Bergen, Norway-based aquaculture analytics firm Manolin has launched a new data tracking tool – dubbed Innsikt – to help salmon farmers track, compare, and improve sea lice treatment strategies.
Manolin was founded last year by two software engineers, including a graduate of the Massachusetts Institute of Technology, via the Hatch accelerator program.
Innsikt is a web-based platform that enables farmers to identify which treatment strategies have been the most successful. It was built after Manolin crunched treatment data from across the entire industry, isolated metrics, and developed an overall score that measures treatment strategy effectiveness since 2015, company CEO Tony Chen told SeafoodSource.

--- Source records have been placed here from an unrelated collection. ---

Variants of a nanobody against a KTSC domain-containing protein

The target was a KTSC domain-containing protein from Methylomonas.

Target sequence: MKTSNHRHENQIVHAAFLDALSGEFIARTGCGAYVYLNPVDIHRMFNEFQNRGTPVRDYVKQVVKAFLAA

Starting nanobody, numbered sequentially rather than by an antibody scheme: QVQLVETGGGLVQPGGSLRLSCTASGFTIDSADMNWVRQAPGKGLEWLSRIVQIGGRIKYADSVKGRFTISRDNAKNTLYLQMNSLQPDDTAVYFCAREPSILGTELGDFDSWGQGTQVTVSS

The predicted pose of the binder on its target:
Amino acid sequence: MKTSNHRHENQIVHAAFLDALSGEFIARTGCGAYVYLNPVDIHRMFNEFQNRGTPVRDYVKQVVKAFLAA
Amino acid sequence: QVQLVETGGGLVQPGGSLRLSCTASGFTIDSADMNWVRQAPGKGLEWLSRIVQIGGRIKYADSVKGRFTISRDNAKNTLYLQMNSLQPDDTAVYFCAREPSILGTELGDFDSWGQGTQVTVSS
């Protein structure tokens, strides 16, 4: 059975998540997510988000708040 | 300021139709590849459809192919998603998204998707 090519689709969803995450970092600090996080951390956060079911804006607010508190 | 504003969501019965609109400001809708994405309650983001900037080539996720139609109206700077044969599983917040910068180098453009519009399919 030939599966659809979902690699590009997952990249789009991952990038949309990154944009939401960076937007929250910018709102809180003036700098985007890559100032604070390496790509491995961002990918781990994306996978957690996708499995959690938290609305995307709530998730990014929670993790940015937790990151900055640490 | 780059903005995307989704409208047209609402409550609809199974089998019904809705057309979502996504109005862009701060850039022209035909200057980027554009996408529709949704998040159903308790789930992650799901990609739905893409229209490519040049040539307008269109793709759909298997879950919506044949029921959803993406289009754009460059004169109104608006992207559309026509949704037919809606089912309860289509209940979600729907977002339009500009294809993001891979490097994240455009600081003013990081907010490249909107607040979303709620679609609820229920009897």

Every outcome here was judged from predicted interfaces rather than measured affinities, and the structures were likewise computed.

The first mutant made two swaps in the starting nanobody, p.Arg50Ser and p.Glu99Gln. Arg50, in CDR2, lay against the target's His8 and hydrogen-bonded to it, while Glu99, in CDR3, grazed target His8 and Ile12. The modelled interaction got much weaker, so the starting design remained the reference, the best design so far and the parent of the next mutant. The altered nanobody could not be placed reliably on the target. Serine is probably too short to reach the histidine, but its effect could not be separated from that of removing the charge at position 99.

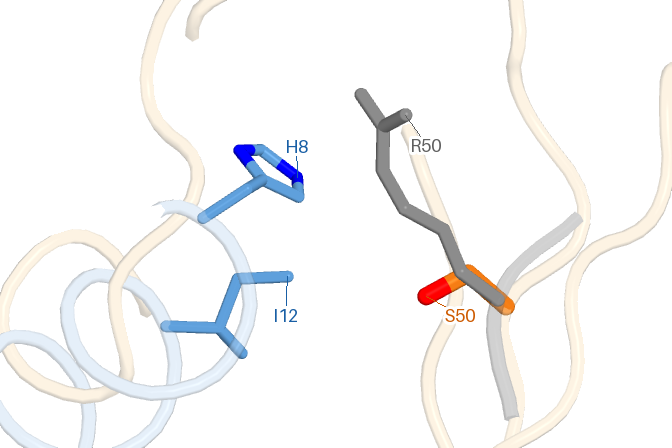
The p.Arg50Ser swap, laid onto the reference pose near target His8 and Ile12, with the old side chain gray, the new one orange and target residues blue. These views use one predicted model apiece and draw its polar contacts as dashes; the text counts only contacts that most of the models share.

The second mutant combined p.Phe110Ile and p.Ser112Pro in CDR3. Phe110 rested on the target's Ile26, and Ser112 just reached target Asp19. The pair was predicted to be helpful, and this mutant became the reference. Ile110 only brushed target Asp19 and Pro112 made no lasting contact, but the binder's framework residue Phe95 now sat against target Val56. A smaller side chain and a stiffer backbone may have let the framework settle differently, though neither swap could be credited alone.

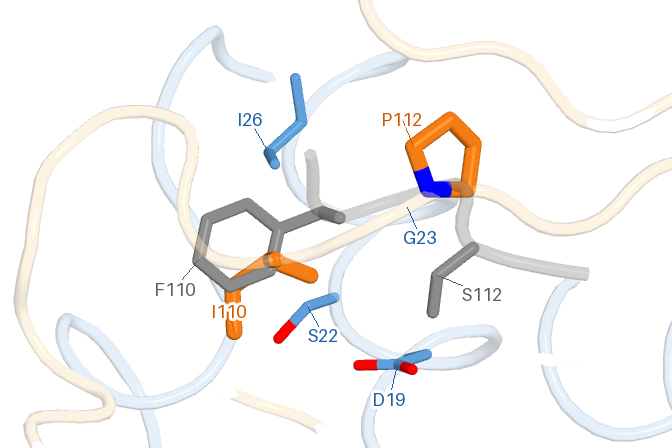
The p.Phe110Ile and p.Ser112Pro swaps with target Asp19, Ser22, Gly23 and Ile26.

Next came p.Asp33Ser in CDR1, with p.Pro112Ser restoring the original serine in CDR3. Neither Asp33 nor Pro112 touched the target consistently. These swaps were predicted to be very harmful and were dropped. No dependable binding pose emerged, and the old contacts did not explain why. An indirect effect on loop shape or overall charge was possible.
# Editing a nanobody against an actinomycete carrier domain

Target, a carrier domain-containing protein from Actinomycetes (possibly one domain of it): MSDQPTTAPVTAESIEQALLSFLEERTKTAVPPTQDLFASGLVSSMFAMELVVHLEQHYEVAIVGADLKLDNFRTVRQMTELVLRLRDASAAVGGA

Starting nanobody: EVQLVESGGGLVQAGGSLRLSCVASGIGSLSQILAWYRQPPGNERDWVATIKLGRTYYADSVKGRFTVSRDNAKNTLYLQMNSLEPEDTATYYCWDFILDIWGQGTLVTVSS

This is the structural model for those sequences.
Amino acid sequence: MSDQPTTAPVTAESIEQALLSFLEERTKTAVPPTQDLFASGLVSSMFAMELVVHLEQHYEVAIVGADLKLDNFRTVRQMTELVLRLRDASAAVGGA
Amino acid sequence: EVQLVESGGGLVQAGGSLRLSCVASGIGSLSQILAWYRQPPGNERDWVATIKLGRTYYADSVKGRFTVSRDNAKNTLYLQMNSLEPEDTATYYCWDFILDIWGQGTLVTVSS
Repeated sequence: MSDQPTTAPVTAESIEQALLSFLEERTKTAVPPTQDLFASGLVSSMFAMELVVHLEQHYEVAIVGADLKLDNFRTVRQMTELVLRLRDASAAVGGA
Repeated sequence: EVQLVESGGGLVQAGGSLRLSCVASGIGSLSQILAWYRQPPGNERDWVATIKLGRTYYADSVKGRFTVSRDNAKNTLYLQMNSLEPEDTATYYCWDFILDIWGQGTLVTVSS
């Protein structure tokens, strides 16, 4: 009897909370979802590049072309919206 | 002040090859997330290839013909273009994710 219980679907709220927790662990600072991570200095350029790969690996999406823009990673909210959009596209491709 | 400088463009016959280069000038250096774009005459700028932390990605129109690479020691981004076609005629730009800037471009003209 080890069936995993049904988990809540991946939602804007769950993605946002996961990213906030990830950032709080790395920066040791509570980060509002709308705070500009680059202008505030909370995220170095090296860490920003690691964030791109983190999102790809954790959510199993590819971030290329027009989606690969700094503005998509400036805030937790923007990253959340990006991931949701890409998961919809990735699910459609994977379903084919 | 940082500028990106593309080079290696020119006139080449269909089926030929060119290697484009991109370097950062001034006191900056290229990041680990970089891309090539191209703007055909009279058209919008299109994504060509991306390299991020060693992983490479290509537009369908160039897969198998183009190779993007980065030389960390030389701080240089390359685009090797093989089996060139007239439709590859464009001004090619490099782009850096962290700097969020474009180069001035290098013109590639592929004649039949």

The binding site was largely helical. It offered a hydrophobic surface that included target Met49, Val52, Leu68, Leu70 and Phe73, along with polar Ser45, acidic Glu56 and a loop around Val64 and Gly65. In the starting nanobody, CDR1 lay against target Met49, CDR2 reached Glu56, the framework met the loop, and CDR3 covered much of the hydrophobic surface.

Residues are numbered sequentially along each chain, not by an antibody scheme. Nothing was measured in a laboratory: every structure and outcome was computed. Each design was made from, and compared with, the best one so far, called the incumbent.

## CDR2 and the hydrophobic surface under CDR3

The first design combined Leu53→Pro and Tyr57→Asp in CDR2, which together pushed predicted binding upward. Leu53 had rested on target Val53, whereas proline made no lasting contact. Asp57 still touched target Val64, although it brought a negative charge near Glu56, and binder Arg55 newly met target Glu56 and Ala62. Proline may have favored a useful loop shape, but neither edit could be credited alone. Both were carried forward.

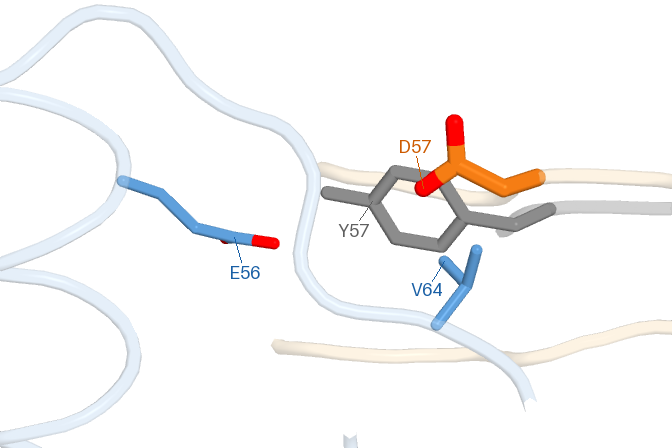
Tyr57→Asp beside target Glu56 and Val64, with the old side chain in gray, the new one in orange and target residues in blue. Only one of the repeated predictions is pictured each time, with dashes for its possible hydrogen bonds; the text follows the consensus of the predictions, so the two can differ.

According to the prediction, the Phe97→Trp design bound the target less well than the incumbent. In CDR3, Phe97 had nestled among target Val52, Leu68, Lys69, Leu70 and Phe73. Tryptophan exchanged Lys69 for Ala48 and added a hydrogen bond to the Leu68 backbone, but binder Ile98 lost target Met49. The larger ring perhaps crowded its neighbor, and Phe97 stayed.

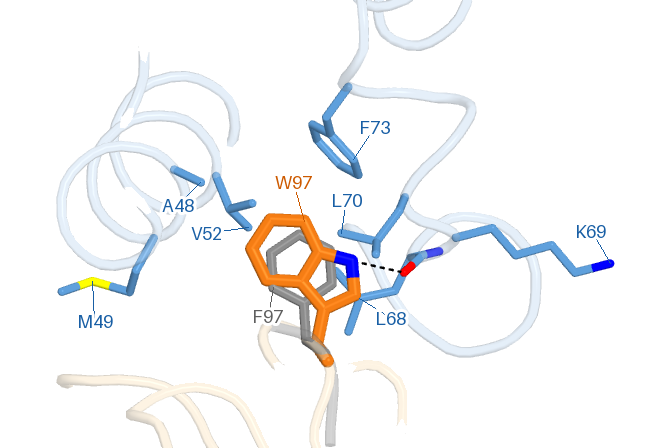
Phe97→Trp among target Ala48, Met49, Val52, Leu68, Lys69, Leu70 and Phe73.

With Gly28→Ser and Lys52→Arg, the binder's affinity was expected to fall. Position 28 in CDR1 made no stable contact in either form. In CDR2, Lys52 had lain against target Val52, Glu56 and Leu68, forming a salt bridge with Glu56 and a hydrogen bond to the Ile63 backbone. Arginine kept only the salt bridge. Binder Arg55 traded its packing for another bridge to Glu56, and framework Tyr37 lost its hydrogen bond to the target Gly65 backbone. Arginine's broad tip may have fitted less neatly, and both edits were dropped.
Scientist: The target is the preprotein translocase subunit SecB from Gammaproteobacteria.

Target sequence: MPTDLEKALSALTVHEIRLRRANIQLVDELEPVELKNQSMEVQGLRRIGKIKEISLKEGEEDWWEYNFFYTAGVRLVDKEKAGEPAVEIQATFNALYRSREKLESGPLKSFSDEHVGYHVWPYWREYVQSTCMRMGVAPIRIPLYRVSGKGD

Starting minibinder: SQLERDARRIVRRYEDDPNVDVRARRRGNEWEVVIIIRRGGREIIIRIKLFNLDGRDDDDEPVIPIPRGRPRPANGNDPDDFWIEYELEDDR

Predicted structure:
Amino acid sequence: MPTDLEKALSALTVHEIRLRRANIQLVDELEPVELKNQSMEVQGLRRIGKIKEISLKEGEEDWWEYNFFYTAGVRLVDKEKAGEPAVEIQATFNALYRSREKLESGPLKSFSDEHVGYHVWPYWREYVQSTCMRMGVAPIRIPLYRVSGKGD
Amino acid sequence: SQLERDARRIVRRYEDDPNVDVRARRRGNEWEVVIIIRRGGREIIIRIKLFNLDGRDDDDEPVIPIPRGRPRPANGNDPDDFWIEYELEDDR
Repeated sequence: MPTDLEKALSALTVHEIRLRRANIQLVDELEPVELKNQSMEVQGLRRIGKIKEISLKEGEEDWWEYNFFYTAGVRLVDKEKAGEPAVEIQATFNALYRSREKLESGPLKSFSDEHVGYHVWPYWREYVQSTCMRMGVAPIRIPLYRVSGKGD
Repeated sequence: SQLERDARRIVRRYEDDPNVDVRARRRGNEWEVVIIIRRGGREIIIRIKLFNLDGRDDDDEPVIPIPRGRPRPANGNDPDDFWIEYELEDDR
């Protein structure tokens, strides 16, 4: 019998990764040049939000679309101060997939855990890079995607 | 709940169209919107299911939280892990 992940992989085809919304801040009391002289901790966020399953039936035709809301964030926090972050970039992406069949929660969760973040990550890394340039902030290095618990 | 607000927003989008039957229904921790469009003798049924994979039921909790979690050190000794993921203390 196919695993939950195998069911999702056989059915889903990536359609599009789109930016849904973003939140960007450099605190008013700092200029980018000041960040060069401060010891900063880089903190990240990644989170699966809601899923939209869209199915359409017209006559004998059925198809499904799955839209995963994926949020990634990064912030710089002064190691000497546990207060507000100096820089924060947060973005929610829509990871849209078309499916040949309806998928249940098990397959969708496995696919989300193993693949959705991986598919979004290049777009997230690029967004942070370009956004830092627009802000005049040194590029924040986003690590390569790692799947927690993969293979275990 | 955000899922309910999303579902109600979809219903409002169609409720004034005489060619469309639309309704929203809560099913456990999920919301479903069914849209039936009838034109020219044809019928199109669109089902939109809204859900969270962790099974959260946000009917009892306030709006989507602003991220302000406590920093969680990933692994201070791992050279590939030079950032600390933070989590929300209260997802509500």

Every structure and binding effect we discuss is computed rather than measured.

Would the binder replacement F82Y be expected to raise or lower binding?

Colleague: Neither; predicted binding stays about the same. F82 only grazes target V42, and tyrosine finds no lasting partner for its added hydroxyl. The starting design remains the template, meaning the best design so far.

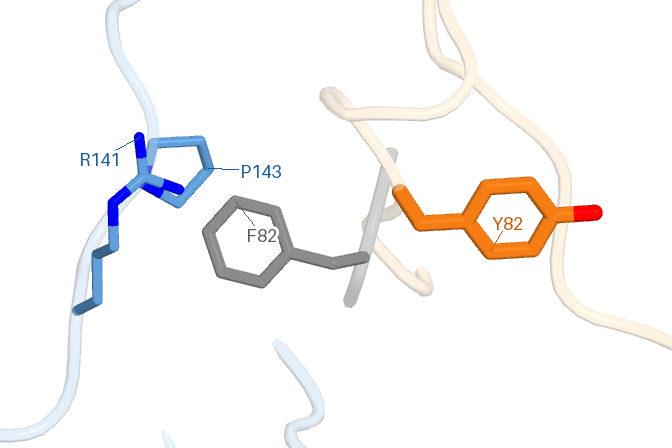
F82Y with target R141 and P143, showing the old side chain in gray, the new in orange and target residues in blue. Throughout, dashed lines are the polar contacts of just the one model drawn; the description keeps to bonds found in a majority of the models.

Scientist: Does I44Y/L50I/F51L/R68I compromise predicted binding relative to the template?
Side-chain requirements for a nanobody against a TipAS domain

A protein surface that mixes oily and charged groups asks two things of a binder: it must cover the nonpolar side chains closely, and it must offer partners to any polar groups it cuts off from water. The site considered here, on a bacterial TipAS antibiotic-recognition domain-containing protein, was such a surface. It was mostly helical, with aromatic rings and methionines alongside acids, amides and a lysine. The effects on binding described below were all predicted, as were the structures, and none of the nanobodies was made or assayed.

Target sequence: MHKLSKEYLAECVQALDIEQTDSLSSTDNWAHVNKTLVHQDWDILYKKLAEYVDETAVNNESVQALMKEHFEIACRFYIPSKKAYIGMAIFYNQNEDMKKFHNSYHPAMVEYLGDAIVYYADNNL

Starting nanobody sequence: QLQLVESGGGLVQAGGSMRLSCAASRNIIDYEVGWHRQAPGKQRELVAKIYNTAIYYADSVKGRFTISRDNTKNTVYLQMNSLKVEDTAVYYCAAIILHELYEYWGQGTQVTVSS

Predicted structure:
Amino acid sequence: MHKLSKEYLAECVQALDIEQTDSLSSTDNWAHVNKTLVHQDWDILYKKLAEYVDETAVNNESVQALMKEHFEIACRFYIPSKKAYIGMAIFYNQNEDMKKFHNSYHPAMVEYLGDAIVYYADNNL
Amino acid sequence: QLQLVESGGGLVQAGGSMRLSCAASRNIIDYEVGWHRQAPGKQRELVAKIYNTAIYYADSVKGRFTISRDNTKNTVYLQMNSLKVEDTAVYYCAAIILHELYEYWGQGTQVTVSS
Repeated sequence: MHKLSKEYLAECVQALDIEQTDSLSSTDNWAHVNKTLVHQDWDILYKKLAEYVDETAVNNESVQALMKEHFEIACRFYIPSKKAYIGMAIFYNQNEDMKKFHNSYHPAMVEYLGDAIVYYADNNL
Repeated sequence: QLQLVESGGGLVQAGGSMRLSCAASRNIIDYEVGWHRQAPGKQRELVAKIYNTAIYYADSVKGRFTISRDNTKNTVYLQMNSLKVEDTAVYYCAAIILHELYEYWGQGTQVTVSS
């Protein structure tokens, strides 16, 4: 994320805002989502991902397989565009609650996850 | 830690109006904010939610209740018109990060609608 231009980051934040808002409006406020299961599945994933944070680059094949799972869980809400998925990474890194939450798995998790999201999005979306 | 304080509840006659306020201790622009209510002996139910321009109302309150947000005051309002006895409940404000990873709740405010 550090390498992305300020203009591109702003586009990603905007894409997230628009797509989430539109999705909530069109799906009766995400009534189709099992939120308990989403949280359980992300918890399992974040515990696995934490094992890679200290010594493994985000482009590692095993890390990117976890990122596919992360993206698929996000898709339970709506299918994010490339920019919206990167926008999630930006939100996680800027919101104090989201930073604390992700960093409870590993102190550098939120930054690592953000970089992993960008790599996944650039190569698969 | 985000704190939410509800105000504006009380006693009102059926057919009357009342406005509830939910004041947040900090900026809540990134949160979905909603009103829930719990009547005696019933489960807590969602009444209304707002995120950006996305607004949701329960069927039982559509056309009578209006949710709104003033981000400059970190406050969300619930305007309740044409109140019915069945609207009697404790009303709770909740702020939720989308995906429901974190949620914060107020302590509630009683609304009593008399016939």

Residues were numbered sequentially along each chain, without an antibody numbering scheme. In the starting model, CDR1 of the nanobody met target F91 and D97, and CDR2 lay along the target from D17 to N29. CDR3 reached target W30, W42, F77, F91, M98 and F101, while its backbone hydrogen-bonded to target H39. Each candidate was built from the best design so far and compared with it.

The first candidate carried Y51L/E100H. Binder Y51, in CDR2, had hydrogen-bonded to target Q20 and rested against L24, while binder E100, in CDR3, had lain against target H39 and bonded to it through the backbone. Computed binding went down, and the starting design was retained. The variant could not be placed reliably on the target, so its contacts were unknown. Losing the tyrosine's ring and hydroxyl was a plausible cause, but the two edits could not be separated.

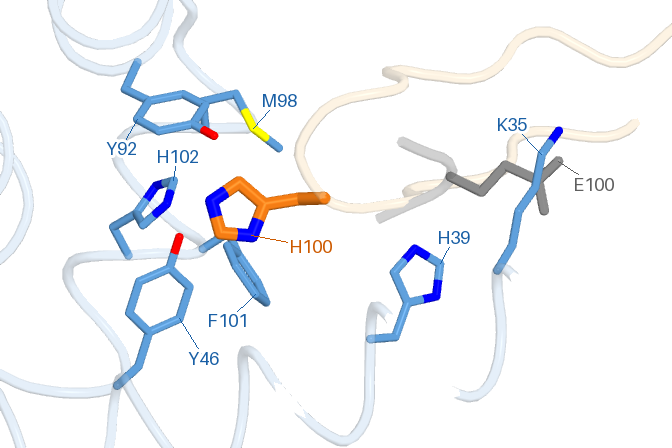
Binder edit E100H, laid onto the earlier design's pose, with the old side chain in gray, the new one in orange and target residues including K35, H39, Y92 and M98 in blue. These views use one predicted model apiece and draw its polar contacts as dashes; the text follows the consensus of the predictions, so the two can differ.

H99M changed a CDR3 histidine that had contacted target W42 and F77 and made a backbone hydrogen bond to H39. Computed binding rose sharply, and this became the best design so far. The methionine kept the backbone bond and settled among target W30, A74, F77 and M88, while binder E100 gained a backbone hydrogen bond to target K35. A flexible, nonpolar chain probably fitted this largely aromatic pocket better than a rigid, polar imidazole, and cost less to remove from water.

“There’s a lot of information out there with no tools to navigate it,” Manolin CEO Tony Chen said. “We’re not here to tell the farmers what to do. They are extremely good at what they do, and we hope that our information can be another tool for them to utilize. In the face of unpredictability, whether it’s the weather conditions or fish health, we believe one way to really measure if a treatment works is to compare with rest of the industry. For example, by using our treatment profiles, farmers can track if their use of preventative treatments, such as cleanerfish, had the same effect on their farms as others across Norway.”
Trying new sea lice treatment strategies is both expensive and often risky, Chen said, and Innsikt is designed to give information to aquaculture firms about which treatments are most effective and give them the ability to track their progress in combating sea lice after treatment has begun.
Chen said salmon-farming companies are becoming more interested in his company’s technology as the costs associated with sea lice have risen. He said a report by PricewaterhouseCoopers showed sea lice now impact 17 percent of all production costs, up 233 percent since 2010.
Blom’s CFO Hårvard Tennebø said his company has found success using Innsikt.
“We are using the data in Innsikt to lay the groundwork for how to change our treatment strategies in the future,” Tennebø said. “With just a few clicks, I’m able to put together information that would have previously taken me…quite honestly a lot of time.”